Hi SEers! Denise here to talk about common grammar errors in writing.
Back in the day, run-on sentences used to be a big problem. My teachers would constantly remind me of this issue. My only excuse was I had so many ideas I could barely contain them.
Let’s look at some common issues for writers. This is not a complete list, but a good place to start. Since I already talked about comma rules, I won’t include them.
- Run-on sentences. There are three different types. A polysyndeton is when two full sentences are put together without correct punctuation. Then there is a fused sentence when two independent clauses are joined without that needed punctuation. The final one is a comma splice or when a comma is thrown in without a coordinating conjunction. Example for a polysyndeton: My grandkids swam in the public pool a duck landed in the water next to them. Fixed: My grandkids swam in the public pool. A duck landed in the water next to them.

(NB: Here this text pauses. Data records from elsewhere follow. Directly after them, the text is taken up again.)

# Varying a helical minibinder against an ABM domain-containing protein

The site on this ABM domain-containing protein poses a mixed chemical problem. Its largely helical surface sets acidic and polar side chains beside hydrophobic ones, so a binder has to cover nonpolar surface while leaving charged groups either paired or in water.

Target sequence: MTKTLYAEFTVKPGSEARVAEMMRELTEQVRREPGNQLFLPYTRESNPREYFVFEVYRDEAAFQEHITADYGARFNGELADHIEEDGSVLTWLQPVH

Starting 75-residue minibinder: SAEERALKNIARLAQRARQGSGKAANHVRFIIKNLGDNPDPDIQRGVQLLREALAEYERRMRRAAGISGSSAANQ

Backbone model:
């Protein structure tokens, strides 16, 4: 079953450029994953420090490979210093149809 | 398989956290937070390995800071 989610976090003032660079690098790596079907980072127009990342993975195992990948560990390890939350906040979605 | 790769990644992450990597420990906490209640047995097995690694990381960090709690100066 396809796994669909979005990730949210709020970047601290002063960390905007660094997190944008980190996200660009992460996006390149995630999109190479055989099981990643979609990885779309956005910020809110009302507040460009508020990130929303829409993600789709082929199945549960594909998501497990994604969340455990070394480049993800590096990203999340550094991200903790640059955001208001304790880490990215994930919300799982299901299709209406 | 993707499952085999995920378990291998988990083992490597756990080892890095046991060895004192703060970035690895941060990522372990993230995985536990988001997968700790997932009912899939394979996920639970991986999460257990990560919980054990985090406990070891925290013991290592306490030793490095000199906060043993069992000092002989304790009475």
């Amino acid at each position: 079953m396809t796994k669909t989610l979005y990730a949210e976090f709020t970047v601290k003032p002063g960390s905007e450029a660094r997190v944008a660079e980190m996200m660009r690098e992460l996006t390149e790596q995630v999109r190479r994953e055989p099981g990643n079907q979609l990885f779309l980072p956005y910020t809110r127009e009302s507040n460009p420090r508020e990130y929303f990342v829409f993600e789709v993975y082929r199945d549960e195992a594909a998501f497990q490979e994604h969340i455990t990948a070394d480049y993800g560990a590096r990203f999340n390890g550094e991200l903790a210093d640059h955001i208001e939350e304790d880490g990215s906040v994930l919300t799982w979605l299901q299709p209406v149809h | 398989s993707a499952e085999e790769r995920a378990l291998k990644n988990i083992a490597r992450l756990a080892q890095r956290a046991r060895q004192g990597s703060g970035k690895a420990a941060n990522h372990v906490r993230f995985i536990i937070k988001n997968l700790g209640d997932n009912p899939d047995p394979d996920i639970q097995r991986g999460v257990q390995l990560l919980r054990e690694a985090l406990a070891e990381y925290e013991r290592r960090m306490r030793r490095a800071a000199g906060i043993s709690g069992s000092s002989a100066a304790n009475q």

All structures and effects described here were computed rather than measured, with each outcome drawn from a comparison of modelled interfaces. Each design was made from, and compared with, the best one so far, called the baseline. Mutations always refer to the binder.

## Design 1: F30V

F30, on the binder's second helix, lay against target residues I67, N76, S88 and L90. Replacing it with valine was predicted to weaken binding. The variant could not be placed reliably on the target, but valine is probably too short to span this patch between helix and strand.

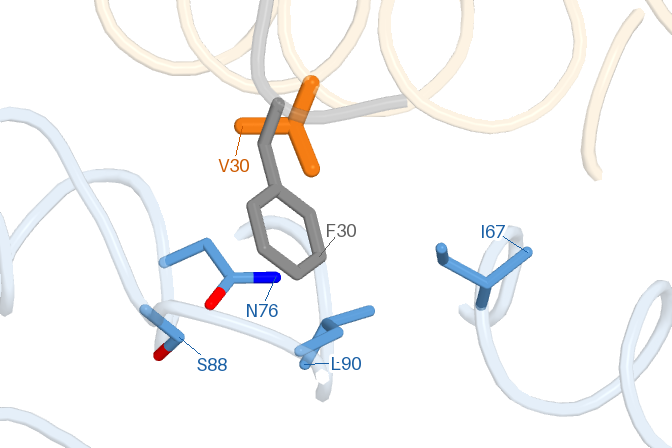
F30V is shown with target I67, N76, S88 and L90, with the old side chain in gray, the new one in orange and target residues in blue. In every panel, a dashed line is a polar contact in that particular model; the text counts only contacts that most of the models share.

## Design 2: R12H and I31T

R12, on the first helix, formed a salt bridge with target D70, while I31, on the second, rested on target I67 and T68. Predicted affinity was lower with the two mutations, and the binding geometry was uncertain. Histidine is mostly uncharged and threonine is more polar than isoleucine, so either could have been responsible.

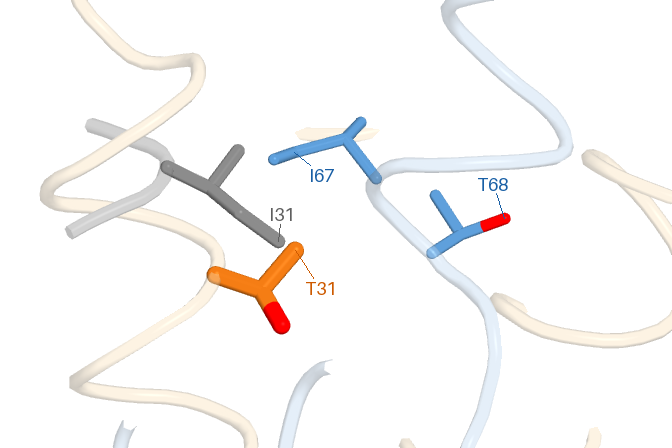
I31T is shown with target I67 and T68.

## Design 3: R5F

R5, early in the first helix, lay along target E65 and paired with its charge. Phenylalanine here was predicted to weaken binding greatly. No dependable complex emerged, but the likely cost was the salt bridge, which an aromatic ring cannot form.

- Passive writing. When the subject of the sentence is acted upon or receives the action of the verb. Passive will usually include the verb to be or the phrase by the. To fix that, you want an active voice or when the subject does the action of the verb. Passive example: Tree Fairies is being read by my granddaughter’s class. Fixed or active: My granddaughter’s class is reading Tree Fairies.
- Misuse of words such as lie/lay, your/you’re, there/their/they’re, affect/effect, its/it’s, accept/except, insure/ensure, who’s/whose and too/to/two. The problem is most grammar programs don’t always catch these mistakes. It’s best to double check if you are using the correct word. Example: Their almost here. Fixed: They’re almost here.

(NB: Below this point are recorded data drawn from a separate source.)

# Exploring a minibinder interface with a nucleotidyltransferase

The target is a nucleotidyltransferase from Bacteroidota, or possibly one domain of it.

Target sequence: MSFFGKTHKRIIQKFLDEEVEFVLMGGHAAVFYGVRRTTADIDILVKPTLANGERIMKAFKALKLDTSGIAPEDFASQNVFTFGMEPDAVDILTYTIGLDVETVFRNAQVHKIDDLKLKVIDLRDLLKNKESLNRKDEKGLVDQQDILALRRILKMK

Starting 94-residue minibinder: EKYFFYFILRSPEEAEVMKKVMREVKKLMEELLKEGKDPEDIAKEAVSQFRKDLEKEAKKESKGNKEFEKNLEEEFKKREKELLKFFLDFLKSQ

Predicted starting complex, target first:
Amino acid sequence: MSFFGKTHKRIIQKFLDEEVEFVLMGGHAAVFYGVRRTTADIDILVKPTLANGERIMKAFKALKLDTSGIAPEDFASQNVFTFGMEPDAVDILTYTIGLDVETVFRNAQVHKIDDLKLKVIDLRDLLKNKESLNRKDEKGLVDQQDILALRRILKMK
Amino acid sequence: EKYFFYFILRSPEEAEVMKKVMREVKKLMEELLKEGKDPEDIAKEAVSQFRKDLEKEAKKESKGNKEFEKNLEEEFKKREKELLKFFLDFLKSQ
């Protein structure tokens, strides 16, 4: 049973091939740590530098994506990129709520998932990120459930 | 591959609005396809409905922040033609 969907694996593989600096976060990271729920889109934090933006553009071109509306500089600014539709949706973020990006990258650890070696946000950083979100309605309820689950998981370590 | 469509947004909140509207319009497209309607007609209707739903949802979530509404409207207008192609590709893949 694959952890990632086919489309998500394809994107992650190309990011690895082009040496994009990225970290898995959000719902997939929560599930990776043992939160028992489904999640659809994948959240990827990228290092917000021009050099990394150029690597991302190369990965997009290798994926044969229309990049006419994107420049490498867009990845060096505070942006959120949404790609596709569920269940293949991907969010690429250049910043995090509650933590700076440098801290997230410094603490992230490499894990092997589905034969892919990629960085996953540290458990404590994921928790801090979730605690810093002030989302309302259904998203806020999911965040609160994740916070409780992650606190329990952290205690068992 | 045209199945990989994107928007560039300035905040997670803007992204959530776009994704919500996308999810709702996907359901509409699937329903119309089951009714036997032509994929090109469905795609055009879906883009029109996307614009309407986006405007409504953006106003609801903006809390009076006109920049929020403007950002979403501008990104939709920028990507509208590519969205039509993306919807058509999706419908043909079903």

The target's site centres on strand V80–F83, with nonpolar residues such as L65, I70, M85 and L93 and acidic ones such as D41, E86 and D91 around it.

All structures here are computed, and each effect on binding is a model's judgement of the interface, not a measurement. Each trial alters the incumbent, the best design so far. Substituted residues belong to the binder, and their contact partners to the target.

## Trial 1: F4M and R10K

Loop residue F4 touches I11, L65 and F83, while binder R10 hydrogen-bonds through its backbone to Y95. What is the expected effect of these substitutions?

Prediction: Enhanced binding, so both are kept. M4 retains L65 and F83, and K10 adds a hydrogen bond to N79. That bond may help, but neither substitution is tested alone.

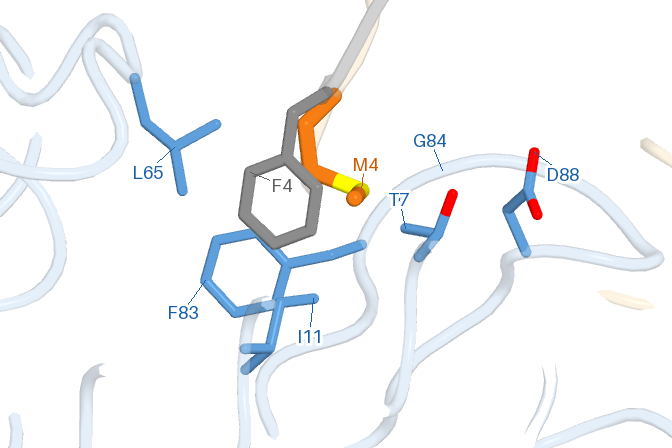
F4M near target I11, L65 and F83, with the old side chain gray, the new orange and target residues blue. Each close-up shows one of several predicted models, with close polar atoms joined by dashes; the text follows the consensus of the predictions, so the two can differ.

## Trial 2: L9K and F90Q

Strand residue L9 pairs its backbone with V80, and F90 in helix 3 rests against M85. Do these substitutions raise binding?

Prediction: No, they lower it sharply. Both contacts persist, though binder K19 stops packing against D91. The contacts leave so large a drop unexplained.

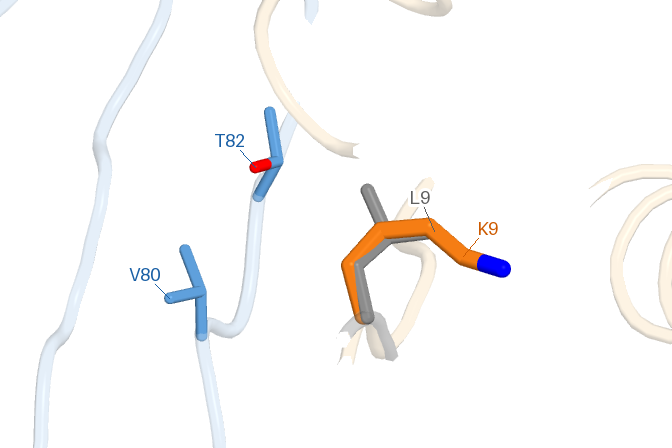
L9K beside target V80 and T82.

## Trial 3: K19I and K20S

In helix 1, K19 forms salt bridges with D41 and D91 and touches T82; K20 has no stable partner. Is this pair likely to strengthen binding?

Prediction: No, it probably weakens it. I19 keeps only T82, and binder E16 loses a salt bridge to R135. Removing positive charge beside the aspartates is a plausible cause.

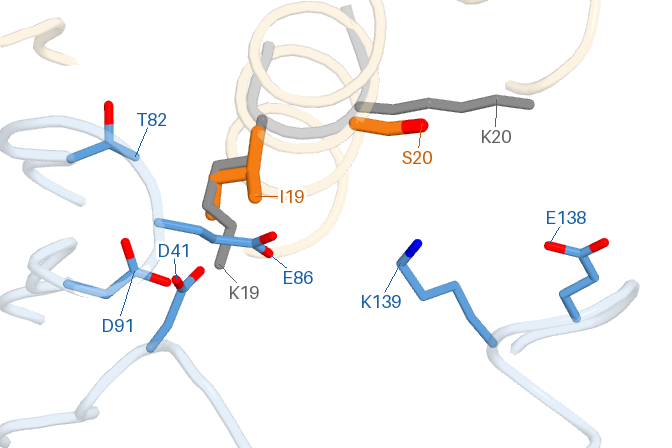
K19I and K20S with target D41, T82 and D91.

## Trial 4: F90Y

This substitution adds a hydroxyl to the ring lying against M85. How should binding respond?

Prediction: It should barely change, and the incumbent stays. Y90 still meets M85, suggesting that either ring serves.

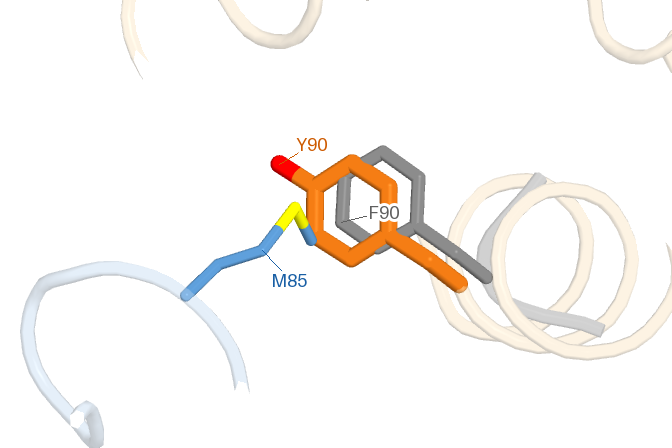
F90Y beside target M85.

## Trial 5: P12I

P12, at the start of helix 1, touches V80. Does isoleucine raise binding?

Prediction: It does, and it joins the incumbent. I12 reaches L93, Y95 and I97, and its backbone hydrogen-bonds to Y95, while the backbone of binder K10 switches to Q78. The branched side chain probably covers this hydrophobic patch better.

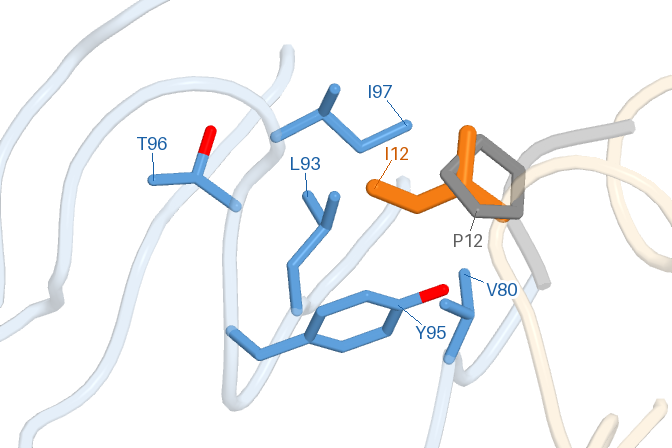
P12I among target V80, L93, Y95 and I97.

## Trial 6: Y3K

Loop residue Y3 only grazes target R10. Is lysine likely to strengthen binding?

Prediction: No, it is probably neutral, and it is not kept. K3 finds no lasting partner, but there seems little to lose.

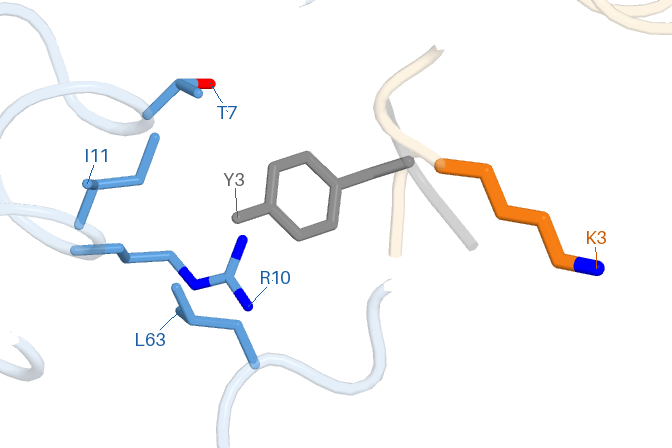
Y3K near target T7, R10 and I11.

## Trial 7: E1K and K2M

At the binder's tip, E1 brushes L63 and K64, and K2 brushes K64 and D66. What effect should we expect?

- Using too many adverbs. An adverb is used to change a verb, adjective, or perhaps an adverb. You need some of them, but too many make it hard to read. Here are some common ones to look for: very, usually, actually, perfectly, strictly, luckily, totally, really, suddenly, probably, quietly, and quickly. Example: The cat ran quickly to greet his owner. Fixed: The cat raced to greet his owner.
- Wordy sentences. Get rid of excess or unnecessary details and cut out filler words. Here are a few words to watch for: specific, particular, really, right, just, very, sort of, kind of, basically, actually, definitely, and generally. Also watch for repeat words that mean the same such as past history, end result, large in size, and blue in color. Example: Patsy’s past history generally shows her love of a blue in color car that is large in size. Fixed: Patsy’s history shows her love of large, blue cars.
- Knowing when to use ellipses and em dashes. I admit I love to use ellipses, especially in text or emails. Ellipses are best used for a pause in conversation or missing information. The em dash is an interruption in conversation or to add emphasis. They are fun punctuations, but when writing a story, I limit my use of them. Example: I fell asleep within five minutes… Fixed: I fell asleep within five minutes. The example hints there was a problem. If so, just state it.
- Missing word. This one is easy to do. Our minds put the missing word in there when we are reading. I find having it read back to me helps catch that. Example: San Jose Sharks fans jumped their feet when the winning goal was scored. Fixed: San Jose Sharks fans jumped to their feet when the winning goal was scored.
How about you? What are your common mistakes?